▶ [Task prompt]: Print the entries underneath word for word, omitting whatever pictures they contain.
** Opening Task inputs block **
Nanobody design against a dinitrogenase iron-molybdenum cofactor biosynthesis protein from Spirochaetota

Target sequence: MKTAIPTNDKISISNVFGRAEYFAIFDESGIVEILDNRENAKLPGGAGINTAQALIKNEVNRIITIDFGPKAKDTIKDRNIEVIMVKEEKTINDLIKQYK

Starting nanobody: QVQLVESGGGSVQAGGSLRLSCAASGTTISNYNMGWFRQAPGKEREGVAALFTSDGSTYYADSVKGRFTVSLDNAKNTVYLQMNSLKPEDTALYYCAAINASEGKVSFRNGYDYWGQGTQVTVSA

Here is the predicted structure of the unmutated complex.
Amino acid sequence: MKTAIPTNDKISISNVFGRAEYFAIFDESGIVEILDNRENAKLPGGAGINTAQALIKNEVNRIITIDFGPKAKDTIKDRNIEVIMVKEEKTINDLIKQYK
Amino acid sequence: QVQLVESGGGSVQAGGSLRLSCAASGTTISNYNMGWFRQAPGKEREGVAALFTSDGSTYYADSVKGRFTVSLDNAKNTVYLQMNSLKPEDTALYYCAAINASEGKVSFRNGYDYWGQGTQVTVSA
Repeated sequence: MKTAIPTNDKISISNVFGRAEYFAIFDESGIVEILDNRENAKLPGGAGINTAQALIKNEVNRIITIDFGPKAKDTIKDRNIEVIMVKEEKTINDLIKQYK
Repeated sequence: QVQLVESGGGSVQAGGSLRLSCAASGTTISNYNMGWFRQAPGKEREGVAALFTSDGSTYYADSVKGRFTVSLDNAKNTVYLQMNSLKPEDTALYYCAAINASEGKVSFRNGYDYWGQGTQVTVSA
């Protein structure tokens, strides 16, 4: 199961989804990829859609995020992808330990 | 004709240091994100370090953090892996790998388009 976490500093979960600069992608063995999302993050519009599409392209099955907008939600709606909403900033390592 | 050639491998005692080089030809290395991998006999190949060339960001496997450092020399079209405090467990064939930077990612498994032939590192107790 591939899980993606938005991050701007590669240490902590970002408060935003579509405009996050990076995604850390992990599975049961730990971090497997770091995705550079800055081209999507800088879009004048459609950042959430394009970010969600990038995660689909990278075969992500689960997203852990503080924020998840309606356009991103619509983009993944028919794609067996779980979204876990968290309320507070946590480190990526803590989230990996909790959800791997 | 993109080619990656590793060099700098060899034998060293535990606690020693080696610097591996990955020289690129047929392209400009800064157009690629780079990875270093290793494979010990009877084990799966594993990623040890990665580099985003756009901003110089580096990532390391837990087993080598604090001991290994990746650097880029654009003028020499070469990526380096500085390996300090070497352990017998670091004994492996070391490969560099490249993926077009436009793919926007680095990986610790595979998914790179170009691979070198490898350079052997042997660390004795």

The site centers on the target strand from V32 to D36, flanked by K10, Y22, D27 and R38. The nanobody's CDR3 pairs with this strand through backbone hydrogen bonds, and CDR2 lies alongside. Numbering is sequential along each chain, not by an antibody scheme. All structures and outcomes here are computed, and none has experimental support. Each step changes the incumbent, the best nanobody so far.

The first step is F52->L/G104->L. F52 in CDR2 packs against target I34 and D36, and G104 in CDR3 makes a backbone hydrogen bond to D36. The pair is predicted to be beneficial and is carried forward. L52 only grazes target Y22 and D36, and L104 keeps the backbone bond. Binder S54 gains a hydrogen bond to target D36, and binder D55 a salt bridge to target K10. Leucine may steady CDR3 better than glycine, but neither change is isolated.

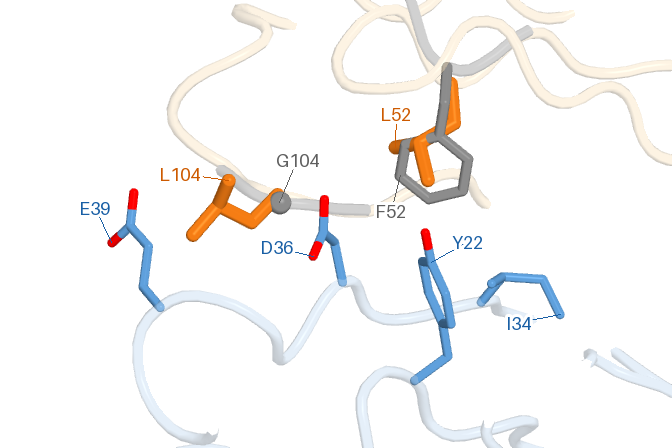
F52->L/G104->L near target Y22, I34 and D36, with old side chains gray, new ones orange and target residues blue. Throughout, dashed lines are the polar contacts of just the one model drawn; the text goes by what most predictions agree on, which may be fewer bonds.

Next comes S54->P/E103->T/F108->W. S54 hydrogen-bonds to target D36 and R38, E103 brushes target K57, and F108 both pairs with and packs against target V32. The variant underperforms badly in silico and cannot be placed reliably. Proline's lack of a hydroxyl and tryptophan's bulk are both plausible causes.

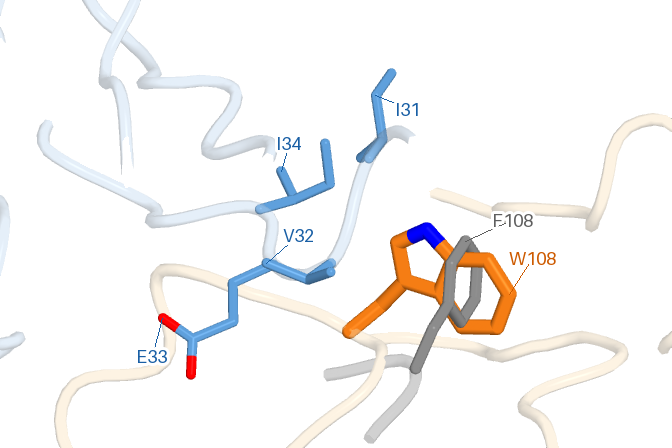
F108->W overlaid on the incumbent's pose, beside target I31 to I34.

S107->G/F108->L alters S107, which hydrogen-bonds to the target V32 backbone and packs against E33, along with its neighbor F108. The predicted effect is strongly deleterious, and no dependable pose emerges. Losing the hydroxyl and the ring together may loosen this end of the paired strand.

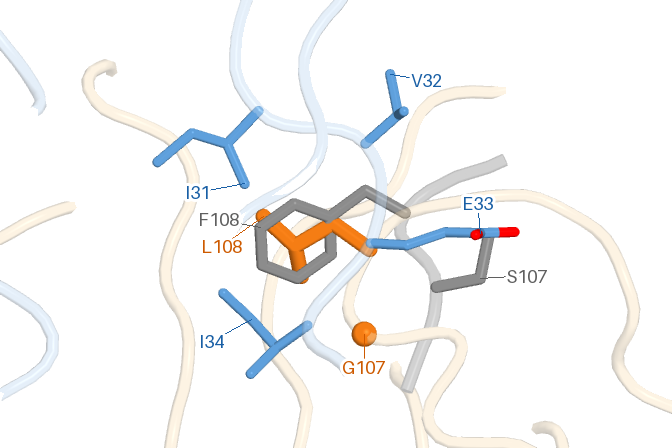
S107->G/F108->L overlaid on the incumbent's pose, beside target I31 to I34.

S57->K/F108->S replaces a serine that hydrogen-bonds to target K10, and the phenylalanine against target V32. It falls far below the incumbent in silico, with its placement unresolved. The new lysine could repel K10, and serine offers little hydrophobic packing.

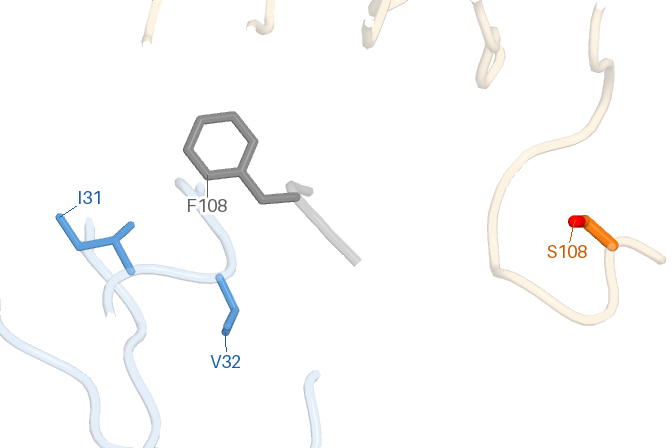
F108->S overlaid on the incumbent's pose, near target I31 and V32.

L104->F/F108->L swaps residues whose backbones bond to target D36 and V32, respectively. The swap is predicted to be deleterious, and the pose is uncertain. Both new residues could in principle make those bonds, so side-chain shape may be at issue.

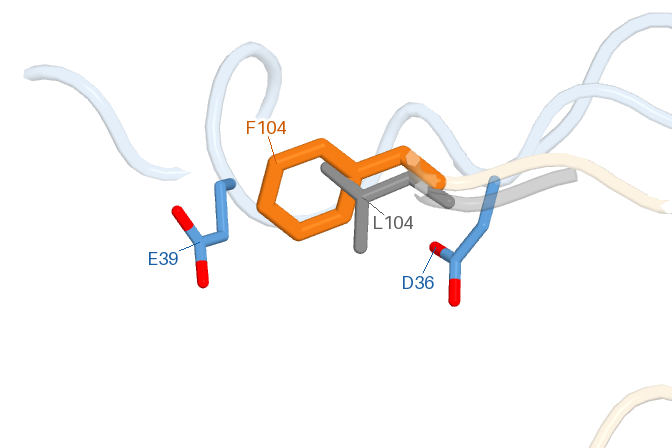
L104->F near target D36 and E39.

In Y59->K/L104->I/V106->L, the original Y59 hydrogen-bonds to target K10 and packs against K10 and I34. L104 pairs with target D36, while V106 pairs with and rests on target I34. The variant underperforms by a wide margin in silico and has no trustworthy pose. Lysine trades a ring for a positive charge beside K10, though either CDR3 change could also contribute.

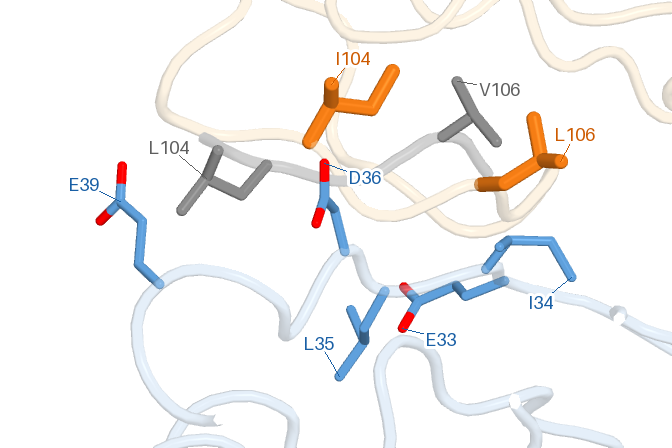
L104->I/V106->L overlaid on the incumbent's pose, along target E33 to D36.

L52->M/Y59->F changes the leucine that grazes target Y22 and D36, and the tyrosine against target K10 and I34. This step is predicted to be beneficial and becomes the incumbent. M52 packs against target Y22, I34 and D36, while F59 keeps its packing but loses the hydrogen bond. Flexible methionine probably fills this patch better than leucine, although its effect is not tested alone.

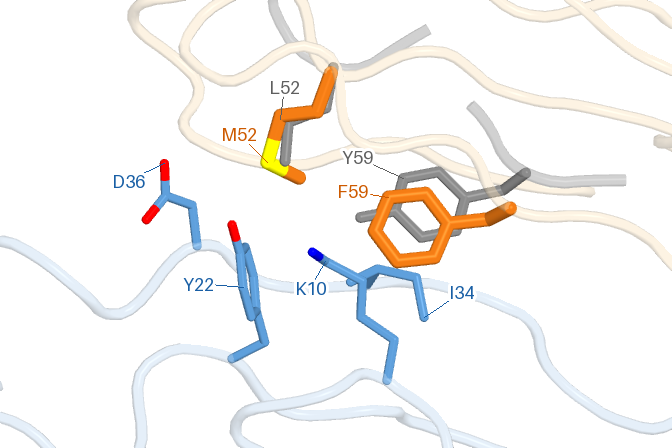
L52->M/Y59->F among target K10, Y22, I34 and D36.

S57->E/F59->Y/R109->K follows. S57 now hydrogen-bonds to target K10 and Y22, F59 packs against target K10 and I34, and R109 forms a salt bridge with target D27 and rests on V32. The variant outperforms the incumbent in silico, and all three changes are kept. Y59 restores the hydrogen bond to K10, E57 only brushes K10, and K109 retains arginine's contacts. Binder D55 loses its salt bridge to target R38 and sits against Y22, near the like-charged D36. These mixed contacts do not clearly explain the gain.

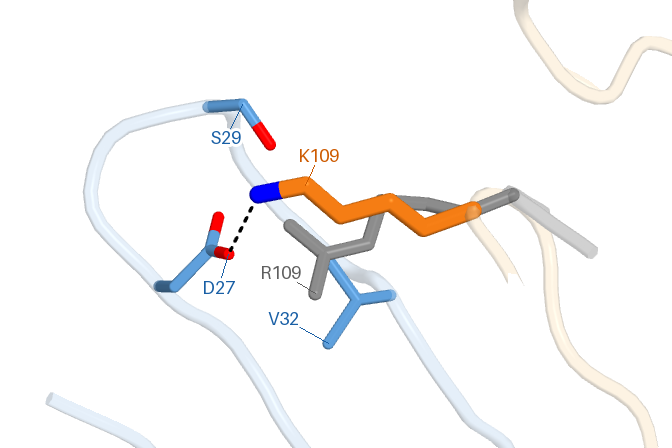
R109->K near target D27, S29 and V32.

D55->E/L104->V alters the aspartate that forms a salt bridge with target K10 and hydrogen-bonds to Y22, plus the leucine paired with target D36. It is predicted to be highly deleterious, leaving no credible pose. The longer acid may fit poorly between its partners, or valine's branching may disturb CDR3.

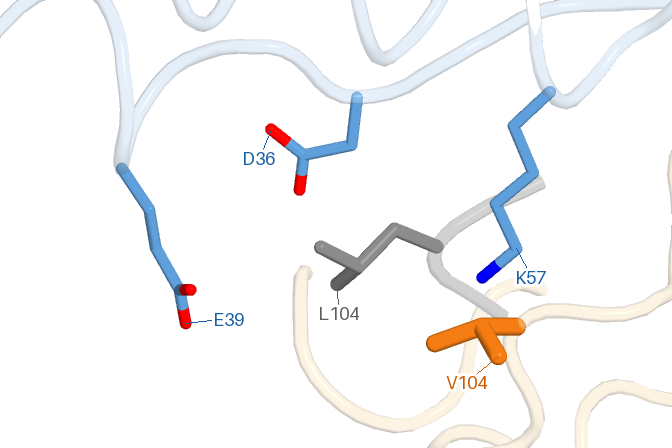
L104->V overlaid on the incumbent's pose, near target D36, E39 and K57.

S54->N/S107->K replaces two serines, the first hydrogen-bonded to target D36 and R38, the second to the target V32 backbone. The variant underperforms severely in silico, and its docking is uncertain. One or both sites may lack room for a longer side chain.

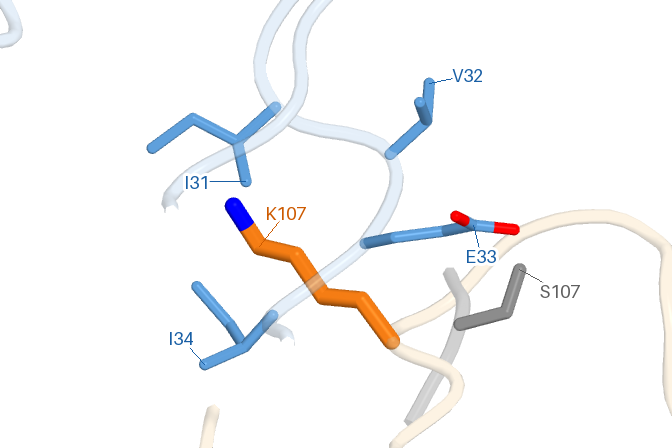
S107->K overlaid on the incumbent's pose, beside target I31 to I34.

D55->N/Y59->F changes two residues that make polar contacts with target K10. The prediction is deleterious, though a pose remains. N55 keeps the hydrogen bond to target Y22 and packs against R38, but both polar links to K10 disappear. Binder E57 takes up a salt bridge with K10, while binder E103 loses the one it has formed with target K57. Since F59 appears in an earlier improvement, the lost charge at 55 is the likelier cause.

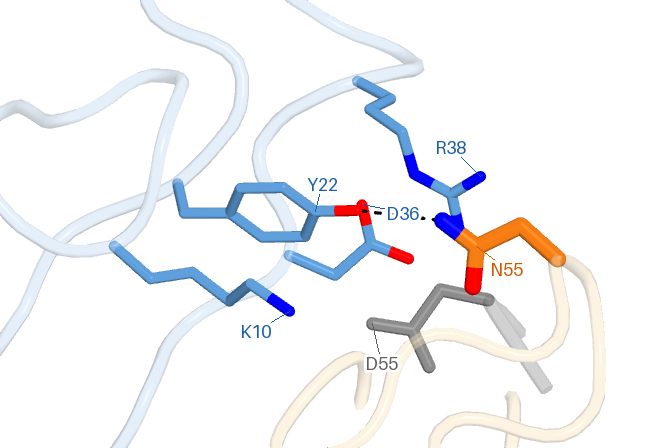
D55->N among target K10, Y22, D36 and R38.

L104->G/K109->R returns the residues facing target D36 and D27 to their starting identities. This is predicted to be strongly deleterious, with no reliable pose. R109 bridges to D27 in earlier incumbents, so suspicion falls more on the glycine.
** Closing Task inputs block **
▶ [Result]:
Nanobody design against a dinitrogenase iron-molybdenum cofactor biosynthesis protein from Spirochaetota

Target sequence: MKTAIPTNDKISISNVFGRAEYFAIFDESGIVEILDNRENAKLPGGAGINTAQALIKNEVNRIITIDFGPKAKDTIKDRNIEVIMVKEEKTINDLIKQYK

Starting nanobody: QVQLVESGGGSVQAGGSLRLSCAASGTTISNYNMGWFRQAPGKEREGVAALFTSDGSTYYADSVKGRFTVSLDNAKNTVYLQMNSLKPEDTALYYCAAINASEGKVSFRNGYDYWGQGTQVTVSA

Here is the predicted structure of the unmutated complex.
Amino acid sequence: MKTAIPTNDKISISNVFGRAEYFAIFDESGIVEILDNRENAKLPGGAGINTAQALIKNEVNRIITIDFGPKAKDTIKDRNIEVIMVKEEKTINDLIKQYK
Amino acid sequence: QVQLVESGGGSVQAGGSLRLSCAASGTTISNYNMGWFRQAPGKEREGVAALFTSDGSTYYADSVKGRFTVSLDNAKNTVYLQMNSLKPEDTALYYCAAINASEGKVSFRNGYDYWGQGTQVTVSA
Repeated sequence: MKTAIPTNDKISISNVFGRAEYFAIFDESGIVEILDNRENAKLPGGAGINTAQALIKNEVNRIITIDFGPKAKDTIKDRNIEVIMVKEEKTINDLIKQYK
Repeated sequence: QVQLVESGGGSVQAGGSLRLSCAASGTTISNYNMGWFRQAPGKEREGVAALFTSDGSTYYADSVKGRFTVSLDNAKNTVYLQMNSLKPEDTALYYCAAINASEGKVSFRNGYDYWGQGTQVTVSA
């Protein structure tokens, strides 16, 4: 199961989804990829859609995020992808330990 | 004709240091994100370090953090892996790998388009 976490500093979960600069992608063995999302993050519009599409392209099955907008939600709606909403900033390592 | 050639491998005692080089030809290395991998006999190949060339960001496997450092020399079209405090467990064939930077990612498994032939590192107790 591939899980993606938005991050701007590669240490902590970002408060935003579509405009996050990076995604850390992990599975049961730990971090497997770091995705550079800055081209999507800088879009004048459609950042959430394009970010969600990038995660689909990278075969992500689960997203852990503080924020998840309606356009991103619509983009993944028919794609067996779980979204876990968290309320507070946590480190990526803590989230990996909790959800791997 | 993109080619990656590793060099700098060899034998060293535990606690020693080696610097591996990955020289690129047929392209400009800064157009690629780079990875270093290793494979010990009877084990799966594993990623040890990665580099985003756009901003110089580096990532390391837990087993080598604090001991290994990746650097880029654009003028020499070469990526380096500085390996300090070497352990017998670091004994492996070391490969560099490249993926077009436009793919926007680095990986610790595979998914790179170009691979070198490898350079052997042997660390004795």

The site centers on the target strand from V32 to D36, flanked by K10, Y22, D27 and R38. The nanobody's CDR3 pairs with this strand through backbone hydrogen bonds, and CDR2 lies alongside. Numbering is sequential along each chain, not by an antibody scheme. All structures and outcomes here are computed, and none has experimental support. Each step changes the incumbent, the best nanobody so far.

The first step is F52->L/G104->L. F52 in CDR2 packs against target I34 and D36, and G104 in CDR3 makes a backbone hydrogen bond to D36. The pair is predicted to be beneficial and is carried forward. L52 only grazes target Y22 and D36, and L104 keeps the backbone bond. Binder S54 gains a hydrogen bond to target D36, and binder D55 a salt bridge to target K10. Leucine may steady CDR3 better than glycine, but neither change is isolated.

F52->L/G104->L near target Y22, I34 and D36, with old side chains gray, new ones orange and target residues blue. Throughout, dashed lines are the polar contacts of just the one model drawn; the text goes by what most predictions agree on, which may be fewer bonds.

Next comes S54->P/E103->T/F108->W. S54 hydrogen-bonds to target D36 and R38, E103 brushes target K57, and F108 both pairs with and packs against target V32. The variant underperforms badly in silico and cannot be placed reliably. Proline's lack of a hydroxyl and tryptophan's bulk are both plausible causes.

F108->W overlaid on the incumbent's pose, beside target I31 to I34.

S107->G/F108->L alters S107, which hydrogen-bonds to the target V32 backbone and packs against E33, along with its neighbor F108. The predicted effect is strongly deleterious, and no dependable pose emerges. Losing the hydroxyl and the ring together may loosen this end of the paired strand.

S107->G/F108->L overlaid on the incumbent's pose, beside target I31 to I34.

S57->K/F108->S replaces a serine that hydrogen-bonds to target K10, and the phenylalanine against target V32. It falls far below the incumbent in silico, with its placement unresolved. The new lysine could repel K10, and serine offers little hydrophobic packing.

F108->S overlaid on the incumbent's pose, near target I31 and V32.

L104->F/F108->L swaps residues whose backbones bond to target D36 and V32, respectively. The swap is predicted to be deleterious, and the pose is uncertain. Both new residues could in principle make those bonds, so side-chain shape may be at issue.

L104->F near target D36 and E39.

In Y59->K/L104->I/V106->L, the original Y59 hydrogen-bonds to target K10 and packs against K10 and I34. L104 pairs with target D36, while V106 pairs with and rests on target I34. The variant underperforms by a wide margin in silico and has no trustworthy pose. Lysine trades a ring for a positive charge beside K10, though either CDR3 change could also contribute.

L104->I/V106->L overlaid on the incumbent's pose, along target E33 to D36.

L52->M/Y59->F changes the leucine that grazes target Y22 and D36, and the tyrosine against target K10 and I34. This step is predicted to be beneficial and becomes the incumbent. M52 packs against target Y22, I34 and D36, while F59 keeps its packing but loses the hydrogen bond. Flexible methionine probably fills this patch better than leucine, although its effect is not tested alone.

L52->M/Y59->F among target K10, Y22, I34 and D36.

S57->E/F59->Y/R109->K follows. S57 now hydrogen-bonds to target K10 and Y22, F59 packs against target K10 and I34, and R109 forms a salt bridge with target D27 and rests on V32. The variant outperforms the incumbent in silico, and all three changes are kept. Y59 restores the hydrogen bond to K10, E57 only brushes K10, and K109 retains arginine's contacts. Binder D55 loses its salt bridge to target R38 and sits against Y22, near the like-charged D36. These mixed contacts do not clearly explain the gain.

R109->K near target D27, S29 and V32.

D55->E/L104->V alters the aspartate that forms a salt bridge with target K10 and hydrogen-bonds to Y22, plus the leucine paired with target D36. It is predicted to be highly deleterious, leaving no credible pose. The longer acid may fit poorly between its partners, or valine's branching may disturb CDR3.

L104->V overlaid on the incumbent's pose, near target D36, E39 and K57.

S54->N/S107->K replaces two serines, the first hydrogen-bonded to target D36 and R38, the second to the target V32 backbone. The variant underperforms severely in silico, and its docking is uncertain. One or both sites may lack room for a longer side chain.

S107->K overlaid on the incumbent's pose, beside target I31 to I34.

D55->N/Y59->F changes two residues that make polar contacts with target K10. The prediction is deleterious, though a pose remains. N55 keeps the hydrogen bond to target Y22 and packs against R38, but both polar links to K10 disappear. Binder E57 takes up a salt bridge with K10, while binder E103 loses the one it has formed with target K57. Since F59 appears in an earlier improvement, the lost charge at 55 is the likelier cause.

D55->N among target K10, Y22, D36 and R38.

L104->G/K109->R returns the residues facing target D36 and D27 to their starting identities. This is predicted to be strongly deleterious, with no reliable pose. R109 bridges to D27 in earlier incumbents, so suspicion falls more on the glycine.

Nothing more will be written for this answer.